La compréhension de l'action des enzymes de restriction

Le traitement par Anagène
de la séquence du plasmide pGLO

L'électrophorèse permet aux élèves de séparer les fragments de restriction obtenus à l'issue de la digestion du plasmide pGLO par EcoRI, HindIII et PstI. L'analyse des résultats suggère que chaque enzyme reconnaît une séquence nucléotidique particulière.
Le traitement de la séquence du plasmide par le logiciel Anagène permet de préciser le mode d'action des enzymes de restriction et de retrouver la taille des fragments obtenus expérimentalement.
On peut également proposer de retrouver de la même façon la taille des fragments de l'ADN du phage l coupé par HindIII (marqueur de taille).

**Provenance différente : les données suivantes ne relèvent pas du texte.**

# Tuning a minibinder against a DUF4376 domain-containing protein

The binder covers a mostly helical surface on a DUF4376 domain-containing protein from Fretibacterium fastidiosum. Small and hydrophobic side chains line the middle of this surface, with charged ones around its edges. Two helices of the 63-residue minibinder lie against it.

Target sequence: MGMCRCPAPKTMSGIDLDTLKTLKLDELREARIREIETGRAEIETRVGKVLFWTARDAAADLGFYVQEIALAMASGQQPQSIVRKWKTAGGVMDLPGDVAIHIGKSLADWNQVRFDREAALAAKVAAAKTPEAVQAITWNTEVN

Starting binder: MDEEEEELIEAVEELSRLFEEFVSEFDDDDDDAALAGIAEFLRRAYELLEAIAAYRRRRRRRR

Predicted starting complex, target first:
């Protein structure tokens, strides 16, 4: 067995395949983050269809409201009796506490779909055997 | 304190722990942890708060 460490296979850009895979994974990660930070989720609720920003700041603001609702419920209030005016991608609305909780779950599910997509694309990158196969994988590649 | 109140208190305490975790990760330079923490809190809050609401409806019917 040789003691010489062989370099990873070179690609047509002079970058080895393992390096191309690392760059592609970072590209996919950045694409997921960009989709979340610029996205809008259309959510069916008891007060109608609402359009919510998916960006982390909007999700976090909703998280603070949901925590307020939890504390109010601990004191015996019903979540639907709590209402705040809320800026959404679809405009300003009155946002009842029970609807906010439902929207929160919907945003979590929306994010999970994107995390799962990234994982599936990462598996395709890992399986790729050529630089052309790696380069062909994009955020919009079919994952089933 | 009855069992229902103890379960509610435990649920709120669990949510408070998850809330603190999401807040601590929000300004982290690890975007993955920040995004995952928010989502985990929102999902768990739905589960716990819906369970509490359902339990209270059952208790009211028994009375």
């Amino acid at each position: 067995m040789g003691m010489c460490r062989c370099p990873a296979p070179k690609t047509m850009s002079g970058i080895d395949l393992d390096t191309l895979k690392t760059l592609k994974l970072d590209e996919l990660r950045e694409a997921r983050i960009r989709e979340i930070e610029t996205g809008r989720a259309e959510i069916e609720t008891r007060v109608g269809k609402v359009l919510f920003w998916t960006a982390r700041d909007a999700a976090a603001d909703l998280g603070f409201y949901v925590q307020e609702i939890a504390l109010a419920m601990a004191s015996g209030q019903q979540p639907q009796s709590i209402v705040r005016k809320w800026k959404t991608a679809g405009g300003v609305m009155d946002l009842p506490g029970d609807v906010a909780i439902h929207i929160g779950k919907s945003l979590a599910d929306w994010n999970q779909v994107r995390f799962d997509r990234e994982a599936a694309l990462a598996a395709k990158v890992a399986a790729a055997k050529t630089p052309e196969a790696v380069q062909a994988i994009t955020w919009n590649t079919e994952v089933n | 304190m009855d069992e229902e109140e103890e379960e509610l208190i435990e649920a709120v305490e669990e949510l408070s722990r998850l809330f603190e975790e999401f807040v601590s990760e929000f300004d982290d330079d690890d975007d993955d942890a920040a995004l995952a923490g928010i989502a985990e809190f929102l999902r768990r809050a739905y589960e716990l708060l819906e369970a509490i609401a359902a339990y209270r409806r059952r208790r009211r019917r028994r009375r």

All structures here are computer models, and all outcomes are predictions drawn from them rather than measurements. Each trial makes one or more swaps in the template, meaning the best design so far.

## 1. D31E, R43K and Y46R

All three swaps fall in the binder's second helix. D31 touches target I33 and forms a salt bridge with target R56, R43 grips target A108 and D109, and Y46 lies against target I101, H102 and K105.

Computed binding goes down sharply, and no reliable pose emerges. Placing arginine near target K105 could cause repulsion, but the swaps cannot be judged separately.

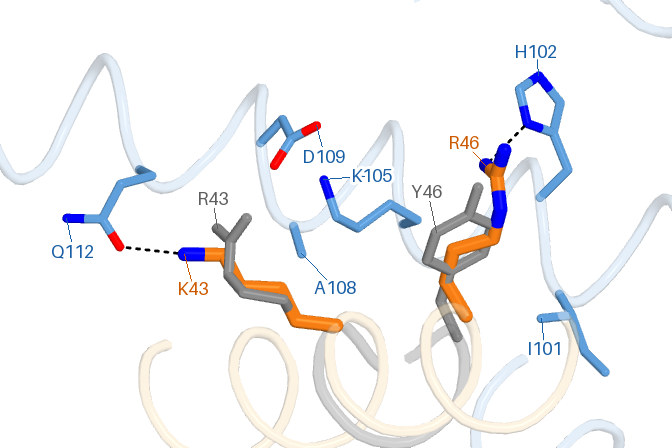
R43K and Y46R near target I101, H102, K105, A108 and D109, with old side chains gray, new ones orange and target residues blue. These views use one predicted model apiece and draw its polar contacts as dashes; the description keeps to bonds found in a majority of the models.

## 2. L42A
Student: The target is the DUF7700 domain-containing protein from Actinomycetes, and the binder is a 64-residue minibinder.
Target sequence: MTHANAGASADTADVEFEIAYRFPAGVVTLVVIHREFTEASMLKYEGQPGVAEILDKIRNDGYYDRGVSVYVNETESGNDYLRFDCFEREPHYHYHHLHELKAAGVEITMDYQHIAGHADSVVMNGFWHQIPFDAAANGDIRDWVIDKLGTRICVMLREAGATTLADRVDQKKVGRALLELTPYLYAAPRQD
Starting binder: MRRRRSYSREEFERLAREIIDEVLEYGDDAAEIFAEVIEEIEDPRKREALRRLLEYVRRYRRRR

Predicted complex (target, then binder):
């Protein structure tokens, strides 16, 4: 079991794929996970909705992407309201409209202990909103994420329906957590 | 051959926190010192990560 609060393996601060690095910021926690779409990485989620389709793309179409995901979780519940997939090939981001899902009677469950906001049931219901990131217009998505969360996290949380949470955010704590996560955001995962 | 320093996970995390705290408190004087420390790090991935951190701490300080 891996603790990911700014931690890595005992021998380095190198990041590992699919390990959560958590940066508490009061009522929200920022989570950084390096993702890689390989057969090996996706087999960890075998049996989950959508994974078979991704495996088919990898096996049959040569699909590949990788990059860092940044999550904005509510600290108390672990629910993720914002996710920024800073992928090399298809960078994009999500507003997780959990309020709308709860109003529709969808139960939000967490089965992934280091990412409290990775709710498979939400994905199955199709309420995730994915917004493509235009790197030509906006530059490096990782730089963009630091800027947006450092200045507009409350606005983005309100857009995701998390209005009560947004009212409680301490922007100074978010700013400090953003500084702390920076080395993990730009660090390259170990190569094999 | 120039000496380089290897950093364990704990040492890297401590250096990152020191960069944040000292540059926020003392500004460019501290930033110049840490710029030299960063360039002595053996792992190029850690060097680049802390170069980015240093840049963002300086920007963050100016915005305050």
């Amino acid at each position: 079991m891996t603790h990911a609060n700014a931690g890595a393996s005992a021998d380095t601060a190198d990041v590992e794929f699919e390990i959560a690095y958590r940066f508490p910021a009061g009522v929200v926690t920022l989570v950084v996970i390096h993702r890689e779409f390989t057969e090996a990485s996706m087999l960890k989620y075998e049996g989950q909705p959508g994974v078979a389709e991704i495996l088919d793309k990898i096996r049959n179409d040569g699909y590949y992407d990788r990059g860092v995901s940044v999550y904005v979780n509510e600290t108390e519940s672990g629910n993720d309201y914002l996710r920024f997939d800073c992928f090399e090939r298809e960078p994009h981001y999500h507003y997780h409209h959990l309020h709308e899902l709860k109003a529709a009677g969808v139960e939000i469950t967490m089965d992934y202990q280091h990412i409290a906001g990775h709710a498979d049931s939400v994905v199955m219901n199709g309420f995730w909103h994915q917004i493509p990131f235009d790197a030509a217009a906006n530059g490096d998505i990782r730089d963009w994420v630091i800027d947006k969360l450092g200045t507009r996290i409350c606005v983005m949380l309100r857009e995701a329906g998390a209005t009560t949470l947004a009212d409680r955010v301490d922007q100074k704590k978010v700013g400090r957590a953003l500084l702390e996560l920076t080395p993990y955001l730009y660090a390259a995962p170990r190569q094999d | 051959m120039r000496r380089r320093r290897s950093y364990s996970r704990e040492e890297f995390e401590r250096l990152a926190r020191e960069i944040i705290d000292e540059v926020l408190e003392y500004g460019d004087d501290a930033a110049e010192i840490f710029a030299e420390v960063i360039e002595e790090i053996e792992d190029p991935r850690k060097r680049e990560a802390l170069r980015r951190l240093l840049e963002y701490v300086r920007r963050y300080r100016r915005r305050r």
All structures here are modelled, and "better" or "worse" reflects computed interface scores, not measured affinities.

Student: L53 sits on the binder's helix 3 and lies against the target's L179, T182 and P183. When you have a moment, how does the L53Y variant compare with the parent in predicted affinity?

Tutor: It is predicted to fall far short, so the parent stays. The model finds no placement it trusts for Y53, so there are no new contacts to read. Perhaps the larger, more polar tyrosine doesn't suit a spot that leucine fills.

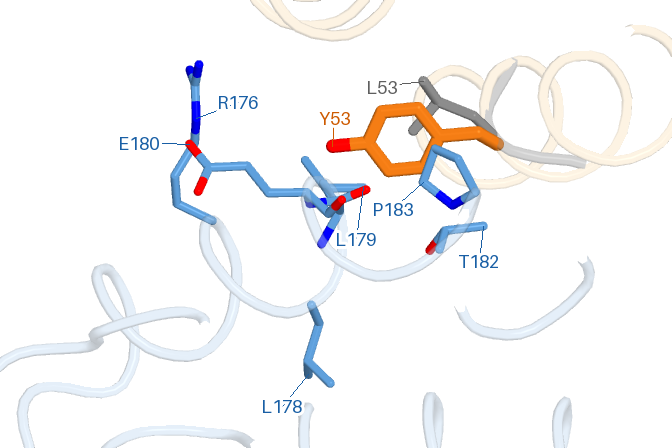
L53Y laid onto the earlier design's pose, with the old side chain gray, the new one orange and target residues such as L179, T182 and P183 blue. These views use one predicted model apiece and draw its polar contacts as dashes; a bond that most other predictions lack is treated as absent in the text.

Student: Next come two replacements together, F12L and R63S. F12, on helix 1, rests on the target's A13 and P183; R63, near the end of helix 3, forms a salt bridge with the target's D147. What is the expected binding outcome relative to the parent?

Traitement de la séquence du plasmide pGLO par Anagène
Localisation des sites de restriction sur le plasmide
Détermination de la taille des fragments de restriction

* voir expérimentation
Exploitation des résultats
L'étude avec Anagène montre clairement que chaque enzyme de restriction reconnaît une courte séquence particulière de la molécule d'ADN (double brin) au niveau de laquelle elle catalyse une réaction qui aboutit à couper la molécule. Le site de restriction de chacune des 3 enzymes étudiées ici comprend 6 paires de nucléotides et la séquence reconnue est palindromique. La coupure conduit ici à des bouts collants (cohésifs), ce qui est souvent le cas.
La détermination, à partir des mesures faites sur le gel d'électrophorèse, de la taille des fragments de restriction fournit des résultats fiables.